Game theory question time: you and N other players are playing a dice rolling game. Each player has the choice of rolling a single twenty-sided die, or rolling five four-sided dice. The player with the highest total wins. (Ties are broken by eliminating all non-tying players and then playing again.) Now, rolling 5d4 has an expected score of 12.5 and rolling 1d20 has an expected score of 10.5, so when N=2, it’s obviously better to roll 5d4. However, when N becomes sufficiently large, someone is going to roll a 20, so it’s better to pick the 20-sided die, which gives you a 1 in 20 chance of rolling a 20 instead of a 1 in 1024 chance of getting five 4s. For exactly what value of N does it become better?
Edit: Fixed stupid math mistakes. That’ll teach me to post after staying up all night!
Fixed, thanks.
4^5 = 2^10 = 1024
Fixed, thanks.
Insightful question, if you ask me, though solving for N feels a lot more like a straight up actuary-level math problem than Game Theory to me. My maths above basic calculus is generally foggy, so I’d appreciate any corrections or nitpicks someone more fluent here might have.

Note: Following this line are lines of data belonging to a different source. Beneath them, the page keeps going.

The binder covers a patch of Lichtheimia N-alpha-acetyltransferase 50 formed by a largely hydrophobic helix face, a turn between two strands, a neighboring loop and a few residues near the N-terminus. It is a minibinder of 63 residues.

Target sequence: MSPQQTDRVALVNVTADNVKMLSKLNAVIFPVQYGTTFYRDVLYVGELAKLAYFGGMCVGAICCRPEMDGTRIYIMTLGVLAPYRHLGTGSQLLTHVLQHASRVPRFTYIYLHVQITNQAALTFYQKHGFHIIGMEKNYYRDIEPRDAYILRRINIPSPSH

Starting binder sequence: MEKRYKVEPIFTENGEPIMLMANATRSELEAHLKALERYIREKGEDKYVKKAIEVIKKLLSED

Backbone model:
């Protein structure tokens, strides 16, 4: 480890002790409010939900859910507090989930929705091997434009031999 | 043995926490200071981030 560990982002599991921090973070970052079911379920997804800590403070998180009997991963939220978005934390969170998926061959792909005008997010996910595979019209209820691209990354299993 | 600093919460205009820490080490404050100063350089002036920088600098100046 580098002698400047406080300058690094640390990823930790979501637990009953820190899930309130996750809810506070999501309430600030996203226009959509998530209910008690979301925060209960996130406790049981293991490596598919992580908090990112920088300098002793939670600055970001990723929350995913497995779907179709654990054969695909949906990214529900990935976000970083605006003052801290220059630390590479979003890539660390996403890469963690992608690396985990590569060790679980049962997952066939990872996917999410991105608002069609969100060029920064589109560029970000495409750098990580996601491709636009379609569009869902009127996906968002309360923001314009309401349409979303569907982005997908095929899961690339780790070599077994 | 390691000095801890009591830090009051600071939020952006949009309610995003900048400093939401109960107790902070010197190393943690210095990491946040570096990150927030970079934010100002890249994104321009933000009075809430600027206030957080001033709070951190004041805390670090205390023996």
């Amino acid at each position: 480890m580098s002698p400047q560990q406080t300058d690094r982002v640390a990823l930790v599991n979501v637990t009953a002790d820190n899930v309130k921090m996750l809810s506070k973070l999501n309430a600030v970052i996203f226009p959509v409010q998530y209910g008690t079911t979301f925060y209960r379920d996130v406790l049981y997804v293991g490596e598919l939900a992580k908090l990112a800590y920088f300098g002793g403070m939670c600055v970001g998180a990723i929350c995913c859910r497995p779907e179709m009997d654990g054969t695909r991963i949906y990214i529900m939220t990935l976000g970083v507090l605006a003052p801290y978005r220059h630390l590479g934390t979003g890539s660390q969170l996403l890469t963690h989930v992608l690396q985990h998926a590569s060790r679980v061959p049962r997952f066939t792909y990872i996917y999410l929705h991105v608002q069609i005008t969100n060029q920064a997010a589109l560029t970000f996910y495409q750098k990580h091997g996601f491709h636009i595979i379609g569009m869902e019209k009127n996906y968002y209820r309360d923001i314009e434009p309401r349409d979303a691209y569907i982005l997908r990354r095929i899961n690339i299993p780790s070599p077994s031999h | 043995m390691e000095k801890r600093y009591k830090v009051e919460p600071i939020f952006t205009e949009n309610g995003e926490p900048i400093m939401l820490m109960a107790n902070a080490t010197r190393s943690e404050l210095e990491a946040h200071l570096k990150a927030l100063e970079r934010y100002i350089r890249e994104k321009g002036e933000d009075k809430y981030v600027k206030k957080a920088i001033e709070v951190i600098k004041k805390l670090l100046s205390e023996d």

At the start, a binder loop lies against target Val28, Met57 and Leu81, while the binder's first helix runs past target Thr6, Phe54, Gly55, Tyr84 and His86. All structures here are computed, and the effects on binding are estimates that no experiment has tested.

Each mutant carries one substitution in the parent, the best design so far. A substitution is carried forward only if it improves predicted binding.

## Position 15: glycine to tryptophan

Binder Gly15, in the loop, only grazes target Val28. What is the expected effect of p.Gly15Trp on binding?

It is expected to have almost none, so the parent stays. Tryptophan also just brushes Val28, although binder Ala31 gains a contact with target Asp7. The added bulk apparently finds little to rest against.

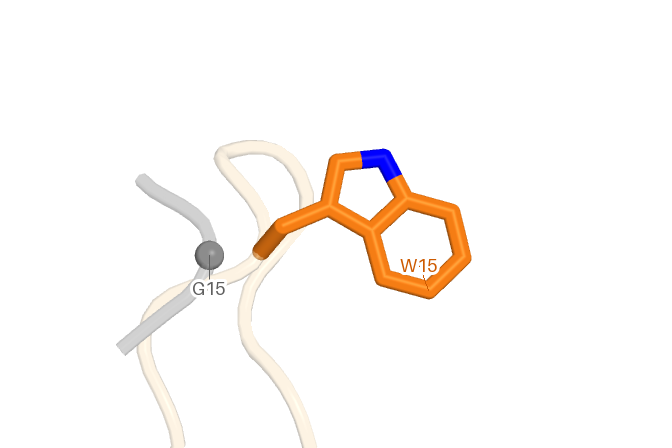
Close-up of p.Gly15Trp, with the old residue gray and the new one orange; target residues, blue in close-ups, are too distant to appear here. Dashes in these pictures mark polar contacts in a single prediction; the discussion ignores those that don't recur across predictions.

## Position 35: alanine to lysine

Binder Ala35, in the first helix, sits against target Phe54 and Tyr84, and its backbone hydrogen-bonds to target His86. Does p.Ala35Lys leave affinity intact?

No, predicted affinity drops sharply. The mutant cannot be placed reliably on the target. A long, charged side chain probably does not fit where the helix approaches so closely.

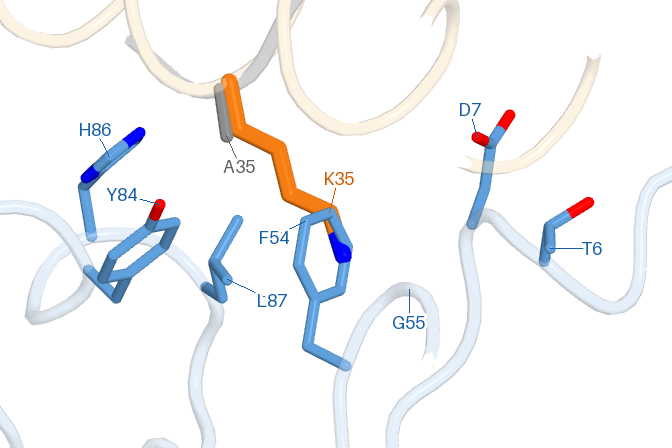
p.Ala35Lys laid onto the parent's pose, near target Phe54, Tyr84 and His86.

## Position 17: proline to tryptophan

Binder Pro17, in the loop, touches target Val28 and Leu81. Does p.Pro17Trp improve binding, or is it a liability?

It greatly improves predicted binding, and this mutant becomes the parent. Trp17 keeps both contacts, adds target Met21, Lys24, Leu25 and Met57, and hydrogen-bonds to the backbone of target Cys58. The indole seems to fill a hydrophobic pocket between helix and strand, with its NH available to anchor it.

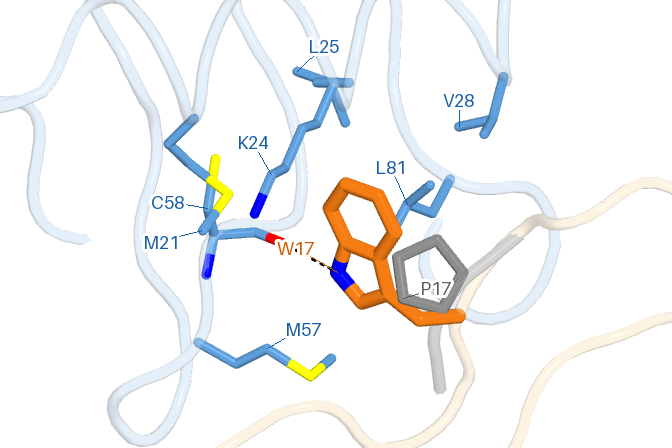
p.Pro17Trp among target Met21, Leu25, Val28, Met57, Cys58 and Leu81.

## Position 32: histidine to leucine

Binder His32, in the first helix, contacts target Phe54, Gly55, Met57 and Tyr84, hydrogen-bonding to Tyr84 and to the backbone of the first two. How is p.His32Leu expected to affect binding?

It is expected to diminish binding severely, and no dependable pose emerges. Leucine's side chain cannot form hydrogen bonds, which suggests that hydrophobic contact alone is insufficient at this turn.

Essentially, you have to solve when (odds of having highest result when rolling d20) >= (odds of having highest result when rolling 5d4). To simplify, let’s assume that all players are perfectly rational, and thus at N and higher will all roll 1d20. This still leaves you the problem of calculating N’s odds of rolling higher than you for both rolls, which is a simpler reformulation of the above parentheses.
For any roll result Y, there is (y/20)^N probability that you “win” here, assuming ties count as wins (or at least are preferable to losses). This means that with N=1 (you’re playing against one other person), you will win 52.5% of the time (and so will your opponent, because that 2.5% is for ties) when rolling 1d20.
Your odds of winning naturally decrease if you roll 1d20 such that for N=2 you have 35.875% chances of winning, and so on in a proportional manner since the odds are always even for everyone.
Where it gets more interesting is when you are playing an unfair game where you have to equate your total odds of winning when playing 1d20 vs d20s to those when playing 5d4 vs d20s. Since the math here is kind of foggy and hard to combine into one big formula, I’ve thrown the data at a spreadsheet (to calculate the sum of the odds of any N rolling higher than you for each roll Y multiplied by your odds of obtaining Y), and it turns out that at N=3 the 5d4 roll dips just below the odds of winning with 1d20 by about 0.2%.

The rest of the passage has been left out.